Потом, уже своими словами, он стал ее уговаривай вернуться домой и попросить, ну хоть для вида, прощения у мамы, и тогда никто не посмеет ее выгонять и все уладится.
Удивляясь своему полному равнодушию, она слушала и смотрела на него с удивлением, точно видела в первый раз.
Ему показалось, что он уже ее уговорил, он ободрился, добавил: „Конечно, ты и мне лично обещаешься, что это в последний раз...“
Она слушала его, охваченная одним только чувством душащей, беспробудной скуки, и молчала, дожидаясь когда он наконец уйдет.
Странная вещь — этот ровный синий свет под гул мчащихся колес, начинает казаться: сейчас не ночь, не день, а просто такое вот странное синее время. И неотступное это ощущение, что ты как бы „нигде“, а только откуда-то куда-то...

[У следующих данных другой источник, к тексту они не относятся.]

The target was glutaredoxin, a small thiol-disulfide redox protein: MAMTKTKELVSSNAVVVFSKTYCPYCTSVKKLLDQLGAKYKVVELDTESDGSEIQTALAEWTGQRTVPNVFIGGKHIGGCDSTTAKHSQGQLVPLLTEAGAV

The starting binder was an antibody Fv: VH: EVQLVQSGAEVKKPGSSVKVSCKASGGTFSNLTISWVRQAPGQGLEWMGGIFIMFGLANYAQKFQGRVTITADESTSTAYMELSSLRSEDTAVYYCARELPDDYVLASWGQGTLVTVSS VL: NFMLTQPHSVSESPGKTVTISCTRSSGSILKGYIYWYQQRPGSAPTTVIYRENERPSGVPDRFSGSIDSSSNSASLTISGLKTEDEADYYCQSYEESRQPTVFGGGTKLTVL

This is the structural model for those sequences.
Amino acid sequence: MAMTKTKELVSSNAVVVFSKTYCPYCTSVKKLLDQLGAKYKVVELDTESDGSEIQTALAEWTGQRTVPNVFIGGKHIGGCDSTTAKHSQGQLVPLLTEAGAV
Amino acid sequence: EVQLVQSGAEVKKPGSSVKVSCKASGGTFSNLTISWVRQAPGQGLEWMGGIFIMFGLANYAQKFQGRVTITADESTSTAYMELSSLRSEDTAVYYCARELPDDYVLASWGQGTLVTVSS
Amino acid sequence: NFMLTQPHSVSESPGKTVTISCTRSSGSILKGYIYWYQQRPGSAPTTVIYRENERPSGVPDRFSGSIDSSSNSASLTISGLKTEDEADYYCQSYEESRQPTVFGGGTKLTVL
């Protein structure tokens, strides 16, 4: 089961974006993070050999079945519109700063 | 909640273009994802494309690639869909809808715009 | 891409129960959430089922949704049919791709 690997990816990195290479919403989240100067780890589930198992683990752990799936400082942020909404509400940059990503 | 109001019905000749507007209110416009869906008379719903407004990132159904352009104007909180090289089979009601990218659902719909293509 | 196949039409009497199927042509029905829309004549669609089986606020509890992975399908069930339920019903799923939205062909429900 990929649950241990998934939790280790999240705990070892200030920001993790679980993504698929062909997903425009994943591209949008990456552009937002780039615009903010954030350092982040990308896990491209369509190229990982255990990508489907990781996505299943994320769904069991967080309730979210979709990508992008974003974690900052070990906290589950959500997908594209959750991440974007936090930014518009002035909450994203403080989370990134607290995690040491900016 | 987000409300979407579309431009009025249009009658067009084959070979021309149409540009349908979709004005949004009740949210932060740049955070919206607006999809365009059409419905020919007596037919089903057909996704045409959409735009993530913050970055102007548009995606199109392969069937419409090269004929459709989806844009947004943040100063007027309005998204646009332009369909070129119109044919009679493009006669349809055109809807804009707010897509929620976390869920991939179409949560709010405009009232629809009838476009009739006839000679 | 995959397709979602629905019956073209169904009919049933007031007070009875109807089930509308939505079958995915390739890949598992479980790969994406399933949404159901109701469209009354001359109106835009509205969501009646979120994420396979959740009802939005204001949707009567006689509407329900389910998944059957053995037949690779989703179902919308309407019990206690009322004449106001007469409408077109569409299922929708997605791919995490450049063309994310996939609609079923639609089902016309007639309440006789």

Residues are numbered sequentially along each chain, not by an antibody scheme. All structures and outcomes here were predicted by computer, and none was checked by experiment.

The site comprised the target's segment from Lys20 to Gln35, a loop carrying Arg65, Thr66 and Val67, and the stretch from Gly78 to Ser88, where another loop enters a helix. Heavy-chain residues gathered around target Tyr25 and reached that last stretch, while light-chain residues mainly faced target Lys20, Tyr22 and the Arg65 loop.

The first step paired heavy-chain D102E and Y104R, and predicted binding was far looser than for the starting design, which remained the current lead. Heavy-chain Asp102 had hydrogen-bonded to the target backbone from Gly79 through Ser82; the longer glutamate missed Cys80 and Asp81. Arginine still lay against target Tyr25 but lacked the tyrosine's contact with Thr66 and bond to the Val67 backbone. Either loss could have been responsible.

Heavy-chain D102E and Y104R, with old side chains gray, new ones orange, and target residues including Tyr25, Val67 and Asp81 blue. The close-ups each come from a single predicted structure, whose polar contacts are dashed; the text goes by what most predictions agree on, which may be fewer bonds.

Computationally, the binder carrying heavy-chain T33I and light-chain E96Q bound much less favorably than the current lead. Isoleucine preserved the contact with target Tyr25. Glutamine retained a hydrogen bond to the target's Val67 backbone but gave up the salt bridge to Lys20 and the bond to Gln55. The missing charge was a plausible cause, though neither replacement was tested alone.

Пассажир с нижней полки вдруг заговорил:
— Черт его знает!.. А ведь в то время это вполне могло статься, что спился бы я совсем. Ведь уже кружило-затягивало меня, как в воронку. Сперва ведь у меня брезжила такая идея, что возьмусь я за Афоньку и начну помаленьку его обуздывать... Была, честное слово! Да как-то упустил я эту благородную идейку, как слепой собаку-поводыря. Шаришь руками в темноте, а ухватиться совершенно не за что. Одно утешение — совсем отворотиться от всего трезвого света. Потому что противно мне в нем находиться, лучше уж опять поскорей очутиться там, где все плывет-размазывается, мешается-путается, и на все наплевать. Однако нет-нет, а всплывало в то время во мне это слово „Елабуга“. Я уже дознался, что ты уехала именно в какую-то Елабугу. Сперва она мне так представлялась: какая-то черная деревня, разъезженные по грязи колеи, и там дождь не перестает, ворота все на запоре, и голодные желтоглазые собаки от прохожих шарахаются. И кажется, даже верить перестал в конце концов, что она вообще на свете-то есть. Скорей всего просто такое обозначение пустого места. Какая-то дыра, кустики вокруг чахнут, и называется это пустое: „Елабуга“. А потом она вдруг стала казаться мне ничего себе, понемножку оживать стала, точно посветлела. Люди там, думаю, наверно, приветливые, пароходы мимо идут, гудят, и наконец почему-то убедился: самое расчудесное место на свете это и есть Елабуга... Уж до того мне плохо было, до того злобно и обидно, до того, что думается: а хорошо бы, чтоб все еще хуже стало! Ничего доброго во мне нет... а вот только откуда-то мне постукивает: есть!.. Есть где-то спасительная твоя Елабуга! И вдруг я пустился в путь. И на третий день схожу в темноте со старого замасленного буксира на черную баржу пристани, и вот я в этой Елабуге, и все мне до того прекрасно, что я даже нисколько никуда не спешу. Дождик в темноте пошуршал и перестал, смоленые доски черным глянцем отсвечивают, в переулке зубчатый забор.